I loved my rooms in college, I loved that they were mine (I always had singles) and that I didn’t have to pack to go anywhere mid-week (I went back and forth between my parents’ houses growing up).  I loved setting everything up, giving everything a home, and then living any way I wanted.  And then at the end of every year, I cleaned it all out, packed it up, and got to do it all over again the next year.

I’ve learned over the years that I tend to not like to throw things away.  Some things with sentimental value I understand keeping (and I finally bought a box to stash them in).  But other things… like the bear I got for free when I signed up for an airline miles card.  I just can’t throw away a stuffed animal, don’t have it in me.  I guess I can toss it to the dog to take care of… And then there are the tins that special edition video games came in.  I guess I can store stuff in them.  There’s the basket for a plant… I could get a plant for it.  And a spray bottle from when we were training our last dog.  And a random red triangle paperweight thingy that I think might be JP’s (and thus I must ask him before tossing it).

But see how it then happens that the clutter remains?  If I can find any reason to use something or want to refer to something in the next few years I’ll keep it.  And then of course if I need it, I’ll either forget I have it or can’t find it and have to buy a new one.  And it all piles up.  Baskets of cords and chargers, old magazines, a million short story magazines.

When I was in college, my favorite procrastination technique was to clean my room.  I was never more organized and put together then when I had a paper due.  Over the years, however, I’ve found other procrastination techniques… like the internet, chatting, television.

I’ve definitely one of those people who starts to feel it when the house is in disarray.  I may not realize how much it impacts me, but slowly over time I just realize that I feel a little antsy, a little out of sorts, a little off.  And then I realize that it’s because there’s clutter everywhere.
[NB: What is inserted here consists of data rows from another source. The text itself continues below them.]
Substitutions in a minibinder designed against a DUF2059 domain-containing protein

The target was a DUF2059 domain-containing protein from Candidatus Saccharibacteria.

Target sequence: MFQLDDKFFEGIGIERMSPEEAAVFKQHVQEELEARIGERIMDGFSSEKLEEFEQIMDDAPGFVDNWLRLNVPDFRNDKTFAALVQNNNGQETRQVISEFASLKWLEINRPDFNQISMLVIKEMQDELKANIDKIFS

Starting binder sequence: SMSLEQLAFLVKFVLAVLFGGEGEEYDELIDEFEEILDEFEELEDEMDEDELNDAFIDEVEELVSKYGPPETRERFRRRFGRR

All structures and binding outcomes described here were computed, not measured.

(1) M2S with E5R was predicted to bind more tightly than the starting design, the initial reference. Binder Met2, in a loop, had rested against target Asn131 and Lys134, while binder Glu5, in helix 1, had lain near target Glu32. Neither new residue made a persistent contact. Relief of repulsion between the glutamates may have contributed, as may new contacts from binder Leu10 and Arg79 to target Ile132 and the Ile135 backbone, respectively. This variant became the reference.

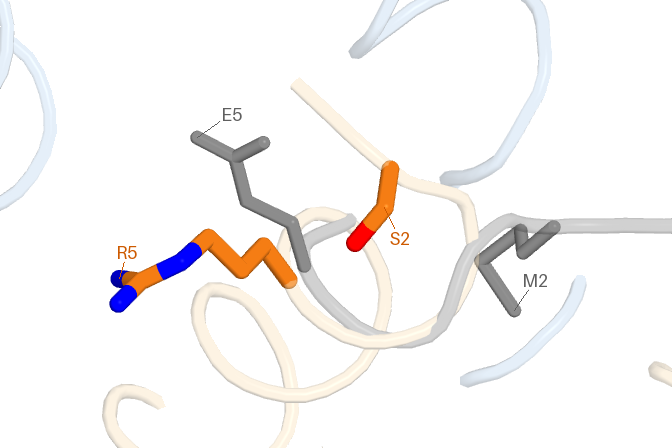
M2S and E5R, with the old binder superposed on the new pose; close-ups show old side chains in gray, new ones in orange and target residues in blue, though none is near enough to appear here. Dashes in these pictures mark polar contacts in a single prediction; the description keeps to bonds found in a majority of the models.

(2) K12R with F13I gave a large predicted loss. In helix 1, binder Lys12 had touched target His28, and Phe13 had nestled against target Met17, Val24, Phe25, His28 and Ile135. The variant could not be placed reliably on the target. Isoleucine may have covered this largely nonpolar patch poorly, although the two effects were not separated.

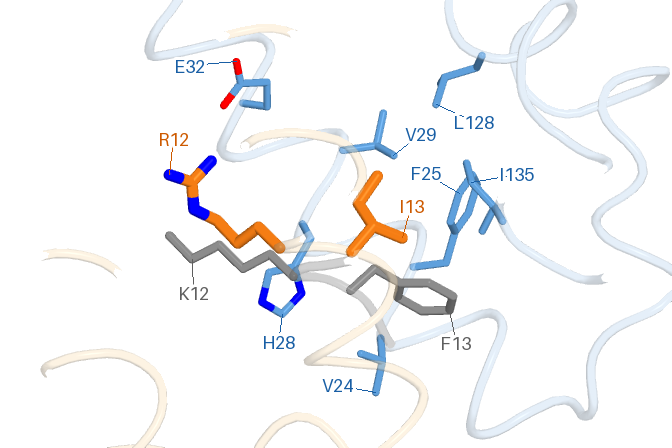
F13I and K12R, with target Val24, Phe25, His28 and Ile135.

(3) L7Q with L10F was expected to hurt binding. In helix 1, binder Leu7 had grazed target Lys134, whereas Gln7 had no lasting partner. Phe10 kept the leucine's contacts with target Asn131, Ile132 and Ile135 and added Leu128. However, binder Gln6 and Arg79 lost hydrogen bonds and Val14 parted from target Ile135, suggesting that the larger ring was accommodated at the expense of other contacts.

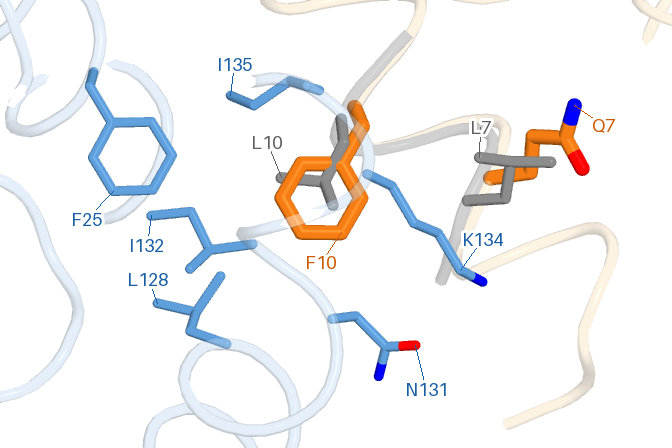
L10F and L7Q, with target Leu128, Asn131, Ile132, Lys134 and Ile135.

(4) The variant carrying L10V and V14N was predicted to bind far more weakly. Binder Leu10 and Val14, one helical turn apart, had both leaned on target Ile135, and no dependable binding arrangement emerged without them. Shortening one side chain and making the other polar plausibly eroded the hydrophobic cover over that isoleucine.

But not anymore!  Now that I have three deadlines May 1, I figure it’s an excellent time for some hard core procrastination.  I thought about posting updated pics on Twitter … and if y’all promise not to judge the state of my “pre-cleaned and pre-organized” house then I will.  Maybe that will give me more accountability 🙂

So are any of y’all of the pack-rat variety?  What do you find yourself keeping?  How do you get over it and throw it away?  Any tips??